* Data supplied
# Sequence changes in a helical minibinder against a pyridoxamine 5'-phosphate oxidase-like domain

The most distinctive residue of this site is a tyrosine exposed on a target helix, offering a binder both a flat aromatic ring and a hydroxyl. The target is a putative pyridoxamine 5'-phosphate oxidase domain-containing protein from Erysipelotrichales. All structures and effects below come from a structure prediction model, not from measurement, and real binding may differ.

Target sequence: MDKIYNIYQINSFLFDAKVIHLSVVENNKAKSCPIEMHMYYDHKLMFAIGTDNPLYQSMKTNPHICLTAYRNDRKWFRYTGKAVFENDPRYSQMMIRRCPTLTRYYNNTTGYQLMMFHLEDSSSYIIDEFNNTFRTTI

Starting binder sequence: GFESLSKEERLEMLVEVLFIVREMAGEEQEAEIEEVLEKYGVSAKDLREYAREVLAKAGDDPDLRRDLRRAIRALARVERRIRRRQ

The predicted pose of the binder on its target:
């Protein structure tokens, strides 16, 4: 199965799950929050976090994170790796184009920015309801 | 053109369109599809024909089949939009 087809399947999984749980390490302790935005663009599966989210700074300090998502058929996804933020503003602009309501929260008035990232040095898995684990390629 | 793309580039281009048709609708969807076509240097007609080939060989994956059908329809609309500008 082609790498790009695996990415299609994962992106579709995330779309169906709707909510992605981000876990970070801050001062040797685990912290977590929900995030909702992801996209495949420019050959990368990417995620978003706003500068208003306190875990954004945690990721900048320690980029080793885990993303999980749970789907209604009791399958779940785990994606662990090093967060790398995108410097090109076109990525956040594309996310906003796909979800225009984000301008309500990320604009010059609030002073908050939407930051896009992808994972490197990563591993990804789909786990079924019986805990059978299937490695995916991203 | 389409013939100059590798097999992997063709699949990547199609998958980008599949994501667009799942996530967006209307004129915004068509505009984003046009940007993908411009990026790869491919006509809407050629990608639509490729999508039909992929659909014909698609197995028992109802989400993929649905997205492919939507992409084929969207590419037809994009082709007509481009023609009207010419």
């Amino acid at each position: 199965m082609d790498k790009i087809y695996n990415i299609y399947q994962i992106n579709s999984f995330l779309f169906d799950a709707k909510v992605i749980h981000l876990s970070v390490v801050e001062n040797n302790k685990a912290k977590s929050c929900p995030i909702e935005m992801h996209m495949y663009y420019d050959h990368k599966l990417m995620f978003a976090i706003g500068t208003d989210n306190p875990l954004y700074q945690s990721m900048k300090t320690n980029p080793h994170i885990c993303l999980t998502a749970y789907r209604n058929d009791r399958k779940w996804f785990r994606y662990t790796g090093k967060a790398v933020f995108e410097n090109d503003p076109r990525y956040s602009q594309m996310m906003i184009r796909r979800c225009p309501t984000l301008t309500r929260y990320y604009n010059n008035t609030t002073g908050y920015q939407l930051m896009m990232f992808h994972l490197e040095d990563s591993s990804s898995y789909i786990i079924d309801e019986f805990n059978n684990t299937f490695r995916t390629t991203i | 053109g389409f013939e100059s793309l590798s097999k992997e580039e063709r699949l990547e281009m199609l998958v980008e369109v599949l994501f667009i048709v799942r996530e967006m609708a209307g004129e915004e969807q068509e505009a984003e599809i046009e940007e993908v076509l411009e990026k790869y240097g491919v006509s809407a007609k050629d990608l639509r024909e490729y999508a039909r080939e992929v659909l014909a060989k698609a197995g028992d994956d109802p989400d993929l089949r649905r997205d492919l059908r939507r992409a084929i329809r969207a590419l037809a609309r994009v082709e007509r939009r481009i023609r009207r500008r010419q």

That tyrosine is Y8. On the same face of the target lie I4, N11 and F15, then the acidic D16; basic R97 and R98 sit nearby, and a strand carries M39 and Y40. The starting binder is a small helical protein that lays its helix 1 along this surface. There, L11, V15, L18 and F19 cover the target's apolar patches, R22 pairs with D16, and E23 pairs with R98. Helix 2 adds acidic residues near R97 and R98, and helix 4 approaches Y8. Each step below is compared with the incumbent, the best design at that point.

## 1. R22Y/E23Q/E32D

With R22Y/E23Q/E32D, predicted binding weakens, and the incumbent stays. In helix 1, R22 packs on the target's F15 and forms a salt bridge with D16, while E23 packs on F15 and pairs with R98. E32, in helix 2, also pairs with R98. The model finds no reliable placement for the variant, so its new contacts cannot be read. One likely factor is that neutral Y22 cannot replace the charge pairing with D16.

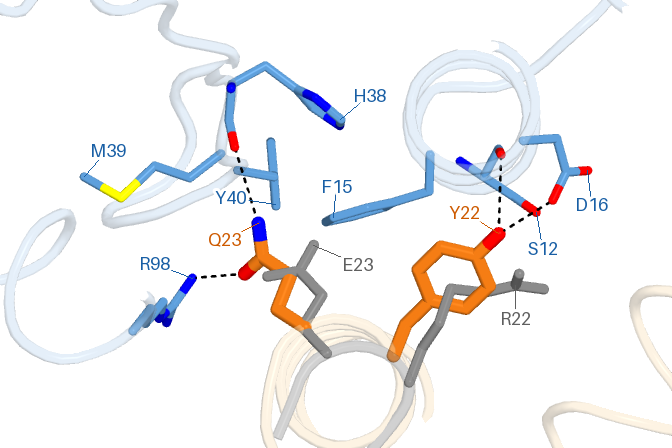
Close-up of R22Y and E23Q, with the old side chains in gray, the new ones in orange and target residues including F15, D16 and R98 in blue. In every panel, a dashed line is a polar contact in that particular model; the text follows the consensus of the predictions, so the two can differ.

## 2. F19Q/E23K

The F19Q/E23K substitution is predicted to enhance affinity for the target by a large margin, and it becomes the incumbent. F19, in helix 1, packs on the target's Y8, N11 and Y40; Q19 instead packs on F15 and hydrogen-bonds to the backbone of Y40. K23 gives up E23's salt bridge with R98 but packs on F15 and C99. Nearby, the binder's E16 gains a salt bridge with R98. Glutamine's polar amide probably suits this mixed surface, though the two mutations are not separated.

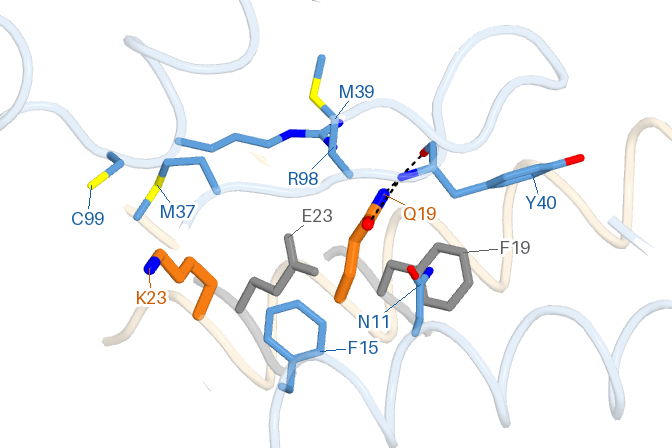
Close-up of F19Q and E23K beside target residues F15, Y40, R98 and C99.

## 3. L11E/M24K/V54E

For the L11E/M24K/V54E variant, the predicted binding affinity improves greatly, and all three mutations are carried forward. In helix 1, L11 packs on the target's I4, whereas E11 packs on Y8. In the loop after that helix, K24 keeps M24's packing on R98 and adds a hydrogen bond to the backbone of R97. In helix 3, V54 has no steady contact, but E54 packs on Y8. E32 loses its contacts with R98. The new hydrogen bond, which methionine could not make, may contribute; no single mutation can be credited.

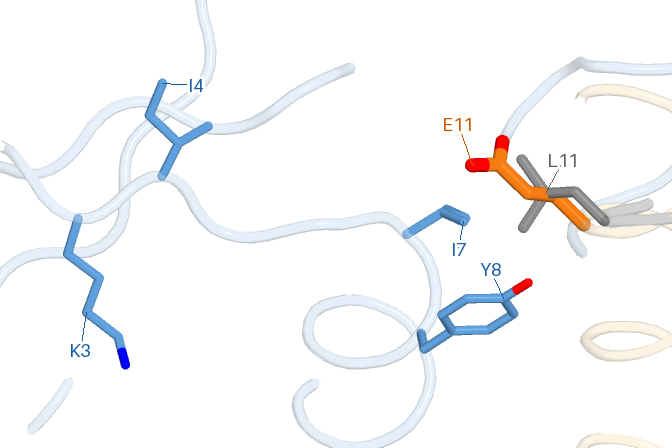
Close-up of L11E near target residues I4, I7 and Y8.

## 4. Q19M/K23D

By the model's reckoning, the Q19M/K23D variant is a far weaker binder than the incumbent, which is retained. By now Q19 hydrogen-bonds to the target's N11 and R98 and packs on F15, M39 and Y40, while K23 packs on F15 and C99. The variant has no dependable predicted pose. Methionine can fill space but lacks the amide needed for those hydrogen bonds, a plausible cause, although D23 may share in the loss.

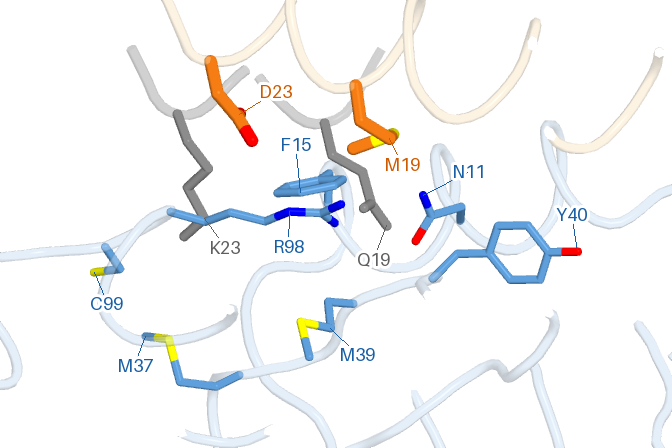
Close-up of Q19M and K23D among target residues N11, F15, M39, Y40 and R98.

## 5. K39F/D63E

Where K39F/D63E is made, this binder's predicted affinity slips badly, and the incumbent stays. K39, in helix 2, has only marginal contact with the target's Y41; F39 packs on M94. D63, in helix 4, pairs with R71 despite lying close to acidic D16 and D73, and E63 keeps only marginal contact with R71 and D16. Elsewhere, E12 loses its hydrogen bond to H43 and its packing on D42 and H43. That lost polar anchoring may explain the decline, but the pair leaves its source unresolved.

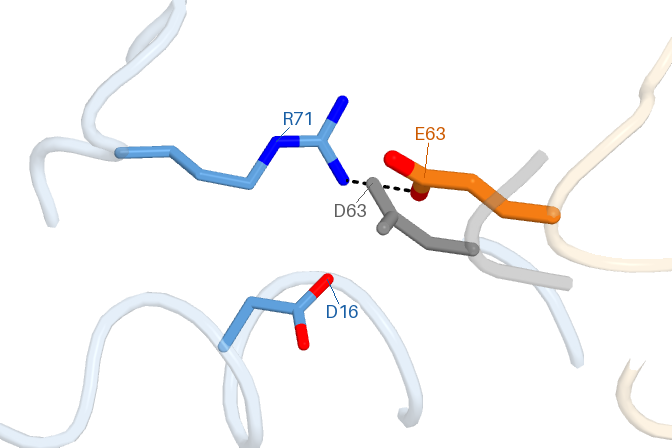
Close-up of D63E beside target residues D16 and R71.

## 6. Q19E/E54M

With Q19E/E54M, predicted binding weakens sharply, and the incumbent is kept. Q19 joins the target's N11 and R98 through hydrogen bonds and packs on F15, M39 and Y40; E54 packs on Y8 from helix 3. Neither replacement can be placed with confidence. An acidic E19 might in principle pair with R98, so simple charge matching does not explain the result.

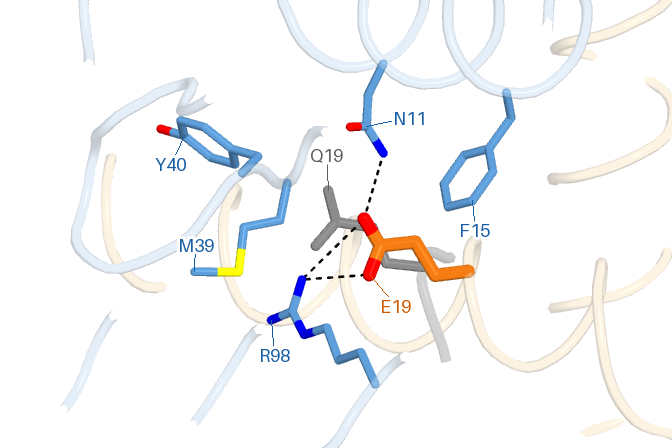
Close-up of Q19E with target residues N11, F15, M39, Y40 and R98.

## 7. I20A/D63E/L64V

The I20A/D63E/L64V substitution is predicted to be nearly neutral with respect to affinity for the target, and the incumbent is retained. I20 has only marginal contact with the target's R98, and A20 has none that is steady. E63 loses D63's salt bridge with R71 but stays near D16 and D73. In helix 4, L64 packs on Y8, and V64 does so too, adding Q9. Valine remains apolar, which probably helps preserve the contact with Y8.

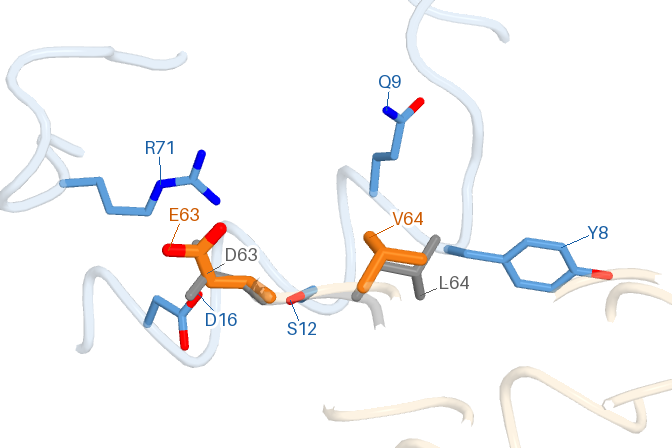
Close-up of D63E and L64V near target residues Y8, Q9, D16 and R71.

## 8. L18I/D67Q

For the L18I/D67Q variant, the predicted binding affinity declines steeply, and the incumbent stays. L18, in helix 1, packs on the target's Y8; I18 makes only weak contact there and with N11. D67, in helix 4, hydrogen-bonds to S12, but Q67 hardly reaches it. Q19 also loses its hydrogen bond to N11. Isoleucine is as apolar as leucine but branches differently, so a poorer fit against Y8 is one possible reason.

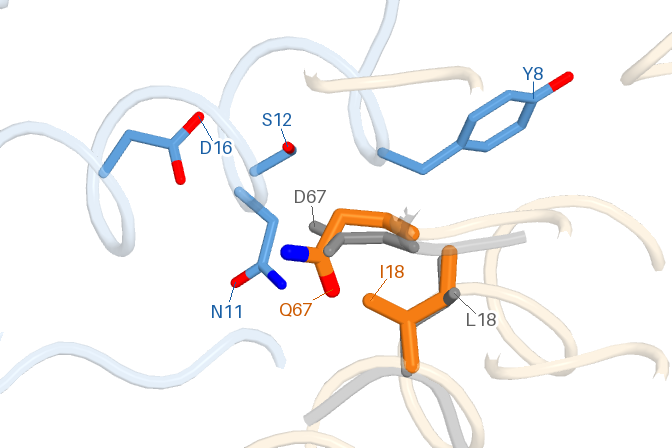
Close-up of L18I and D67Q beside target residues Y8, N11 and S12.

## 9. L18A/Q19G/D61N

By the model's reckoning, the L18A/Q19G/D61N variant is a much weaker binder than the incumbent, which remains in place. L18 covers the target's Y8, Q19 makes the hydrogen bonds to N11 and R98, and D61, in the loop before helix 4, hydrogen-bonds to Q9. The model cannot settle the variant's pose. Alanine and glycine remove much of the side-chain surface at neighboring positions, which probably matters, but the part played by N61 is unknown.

* What is needed
After locating the line with "Close-up of Q19M" above, return that line and every later line through the one with "Where K39F/D63E is", word for word and with nothing else.

* Expected answer
Close-up of Q19M and K23D among target residues N11, F15, M39, Y40 and R98.

## 5. K39F/D63E

Where K39F/D63E is made, this binder's predicted affinity slips badly, and the incumbent stays. K39, in helix 2, has only marginal contact with the target's Y41; F39 packs on M94. D63, in helix 4, pairs with R71 despite lying close to acidic D16 and D73, and E63 keeps only marginal contact with R71 and D16. Elsewhere, E12 loses its hydrogen bond to H43 and its packing on D42 and H43. That lost polar anchoring may explain the decline, but the pair leaves its source unresolved.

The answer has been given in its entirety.